Price stability is the real goal to strive for, despite the fact that the sacrifices made and to be made are so important because the economic fabric of the country depends on it.
According to Isabel Schnabel, a member of the Executive Board of the European Central Bank at the symposium microphones:
“to solve the current inflation problem, financing conditions will have to become tight so as to slow down the growth of aggregate demand, necessary to reduce the upward pressure on prices that has resulted from the lasting damage to the euro area’s productive capacity euros caused by the energy crisis. It is essential that we stick to our statutory objectives, and resist the temptation to broaden our field of action in the face of other, important social problems.”

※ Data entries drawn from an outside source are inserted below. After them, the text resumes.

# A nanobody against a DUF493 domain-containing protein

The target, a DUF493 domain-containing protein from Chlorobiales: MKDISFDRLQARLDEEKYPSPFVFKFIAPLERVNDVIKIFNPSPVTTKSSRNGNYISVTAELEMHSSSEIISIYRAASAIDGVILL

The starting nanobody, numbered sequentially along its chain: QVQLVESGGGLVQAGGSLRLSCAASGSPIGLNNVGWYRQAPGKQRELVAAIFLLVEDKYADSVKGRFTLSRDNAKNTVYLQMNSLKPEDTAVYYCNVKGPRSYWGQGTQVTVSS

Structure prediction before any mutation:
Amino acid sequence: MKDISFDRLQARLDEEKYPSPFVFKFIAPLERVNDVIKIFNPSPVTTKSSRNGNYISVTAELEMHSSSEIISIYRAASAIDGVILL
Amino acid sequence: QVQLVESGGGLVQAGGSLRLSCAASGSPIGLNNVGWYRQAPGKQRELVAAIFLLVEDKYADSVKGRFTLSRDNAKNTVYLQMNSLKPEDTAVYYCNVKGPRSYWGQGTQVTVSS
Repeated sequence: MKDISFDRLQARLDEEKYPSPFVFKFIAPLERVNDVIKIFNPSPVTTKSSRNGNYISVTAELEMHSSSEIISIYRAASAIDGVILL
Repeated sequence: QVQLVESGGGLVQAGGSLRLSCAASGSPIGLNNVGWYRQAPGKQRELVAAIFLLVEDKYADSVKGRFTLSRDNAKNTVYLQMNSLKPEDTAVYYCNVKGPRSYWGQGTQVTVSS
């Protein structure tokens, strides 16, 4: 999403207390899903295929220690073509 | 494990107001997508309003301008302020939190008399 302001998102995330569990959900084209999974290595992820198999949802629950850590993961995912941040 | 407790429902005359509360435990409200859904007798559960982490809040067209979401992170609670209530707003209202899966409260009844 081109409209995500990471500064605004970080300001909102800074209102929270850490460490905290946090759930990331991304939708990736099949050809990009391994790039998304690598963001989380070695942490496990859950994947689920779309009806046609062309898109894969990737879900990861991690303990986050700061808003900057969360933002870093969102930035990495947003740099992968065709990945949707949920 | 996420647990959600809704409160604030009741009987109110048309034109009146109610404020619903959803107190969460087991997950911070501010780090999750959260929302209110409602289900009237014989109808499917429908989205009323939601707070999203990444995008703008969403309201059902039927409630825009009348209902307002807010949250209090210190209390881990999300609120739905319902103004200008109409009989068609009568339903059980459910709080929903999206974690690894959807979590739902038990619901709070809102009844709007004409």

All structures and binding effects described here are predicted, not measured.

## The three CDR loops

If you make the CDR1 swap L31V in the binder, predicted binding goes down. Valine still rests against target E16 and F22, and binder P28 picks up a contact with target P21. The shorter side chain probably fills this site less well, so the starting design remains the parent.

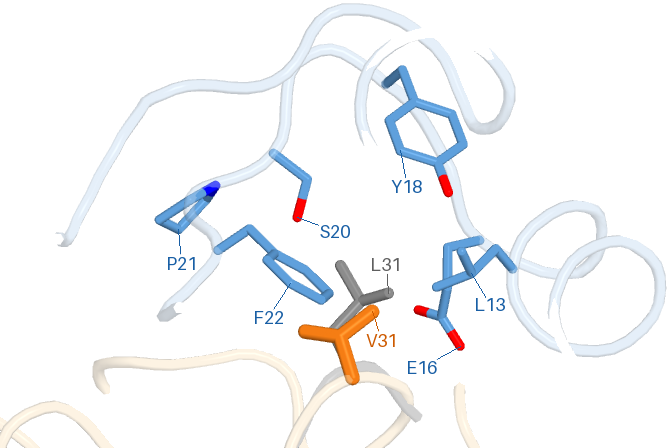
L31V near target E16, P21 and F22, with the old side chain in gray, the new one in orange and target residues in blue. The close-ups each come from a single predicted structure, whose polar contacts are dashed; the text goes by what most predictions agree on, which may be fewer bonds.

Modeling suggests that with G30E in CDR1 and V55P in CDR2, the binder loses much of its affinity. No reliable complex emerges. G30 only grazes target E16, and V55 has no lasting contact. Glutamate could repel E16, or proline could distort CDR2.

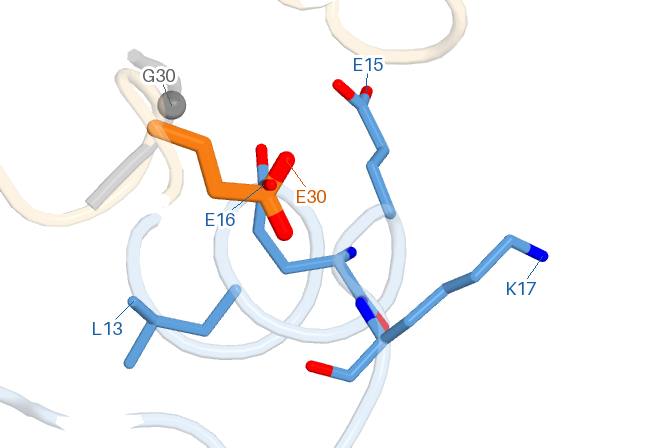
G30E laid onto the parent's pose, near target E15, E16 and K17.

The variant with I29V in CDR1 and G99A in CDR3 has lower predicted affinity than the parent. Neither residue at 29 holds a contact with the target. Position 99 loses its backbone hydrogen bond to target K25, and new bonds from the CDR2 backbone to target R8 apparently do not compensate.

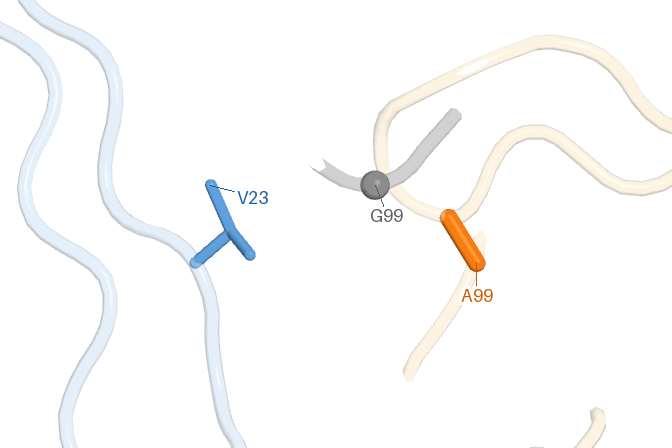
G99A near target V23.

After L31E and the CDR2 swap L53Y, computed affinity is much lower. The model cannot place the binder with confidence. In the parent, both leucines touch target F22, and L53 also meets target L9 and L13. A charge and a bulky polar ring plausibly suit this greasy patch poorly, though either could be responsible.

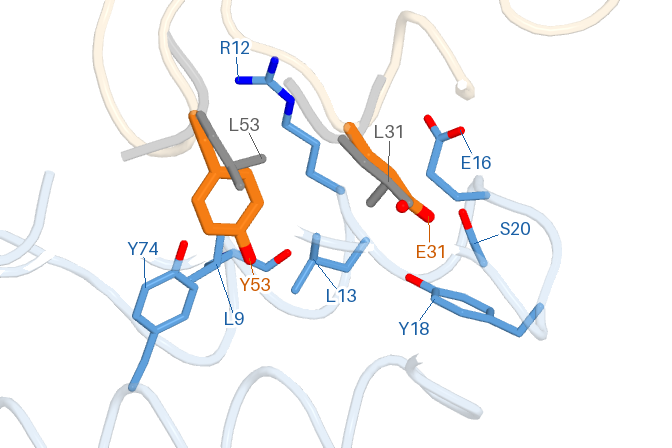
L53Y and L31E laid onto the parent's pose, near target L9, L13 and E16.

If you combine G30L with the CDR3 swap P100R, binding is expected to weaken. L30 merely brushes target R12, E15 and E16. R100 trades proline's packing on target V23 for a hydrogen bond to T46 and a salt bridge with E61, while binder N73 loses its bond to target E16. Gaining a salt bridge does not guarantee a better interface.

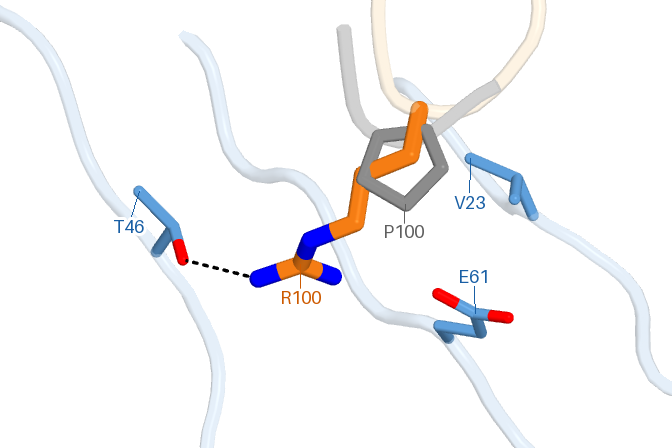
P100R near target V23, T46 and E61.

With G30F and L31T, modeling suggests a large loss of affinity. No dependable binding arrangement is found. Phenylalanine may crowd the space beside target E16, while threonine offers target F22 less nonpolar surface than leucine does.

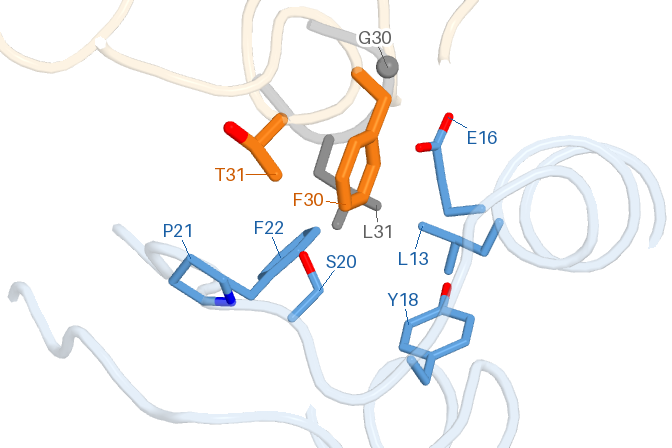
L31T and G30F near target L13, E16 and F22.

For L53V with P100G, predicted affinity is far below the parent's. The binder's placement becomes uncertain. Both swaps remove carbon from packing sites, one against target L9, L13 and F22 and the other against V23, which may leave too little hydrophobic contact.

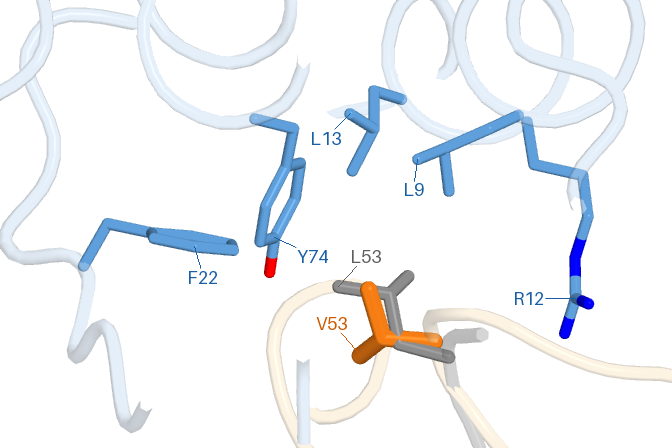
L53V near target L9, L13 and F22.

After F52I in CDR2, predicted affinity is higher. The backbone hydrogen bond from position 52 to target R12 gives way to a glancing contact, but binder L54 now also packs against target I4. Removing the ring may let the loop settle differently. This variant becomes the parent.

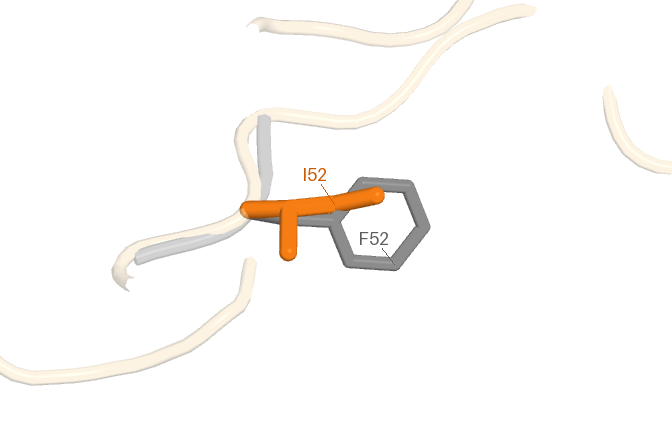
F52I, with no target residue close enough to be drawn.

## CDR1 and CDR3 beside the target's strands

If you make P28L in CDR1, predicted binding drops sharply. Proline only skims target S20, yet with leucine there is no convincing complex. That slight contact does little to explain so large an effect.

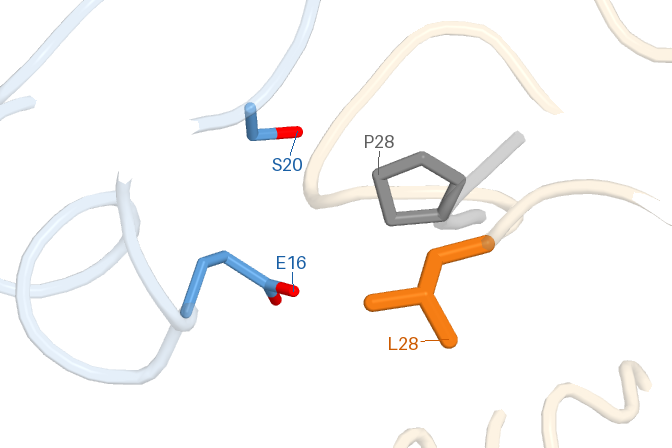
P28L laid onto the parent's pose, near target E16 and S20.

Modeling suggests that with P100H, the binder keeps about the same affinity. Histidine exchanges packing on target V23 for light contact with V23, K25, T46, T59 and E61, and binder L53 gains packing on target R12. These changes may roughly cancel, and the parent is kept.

Around the world, the echoes of the Swedish interventions by the world’s financial elite have had their effects and so for example, Italy’s main stock index, the Ftse 100 closes poorly losing 0.40% of its value to 7,693.70 points (Ftse Mib -0.08%) the Dax in Frankfurt loses 0.15% to 14,770.45 points and the Cac40 in Paris is no different, losing 0.55% to 6,869.14 points.
The spread between the German Bund and its Italian counterpart (BTP) is falling sharply to 191 basis points while the effect on the Italian 10-year is that the value jumps to 4.21%.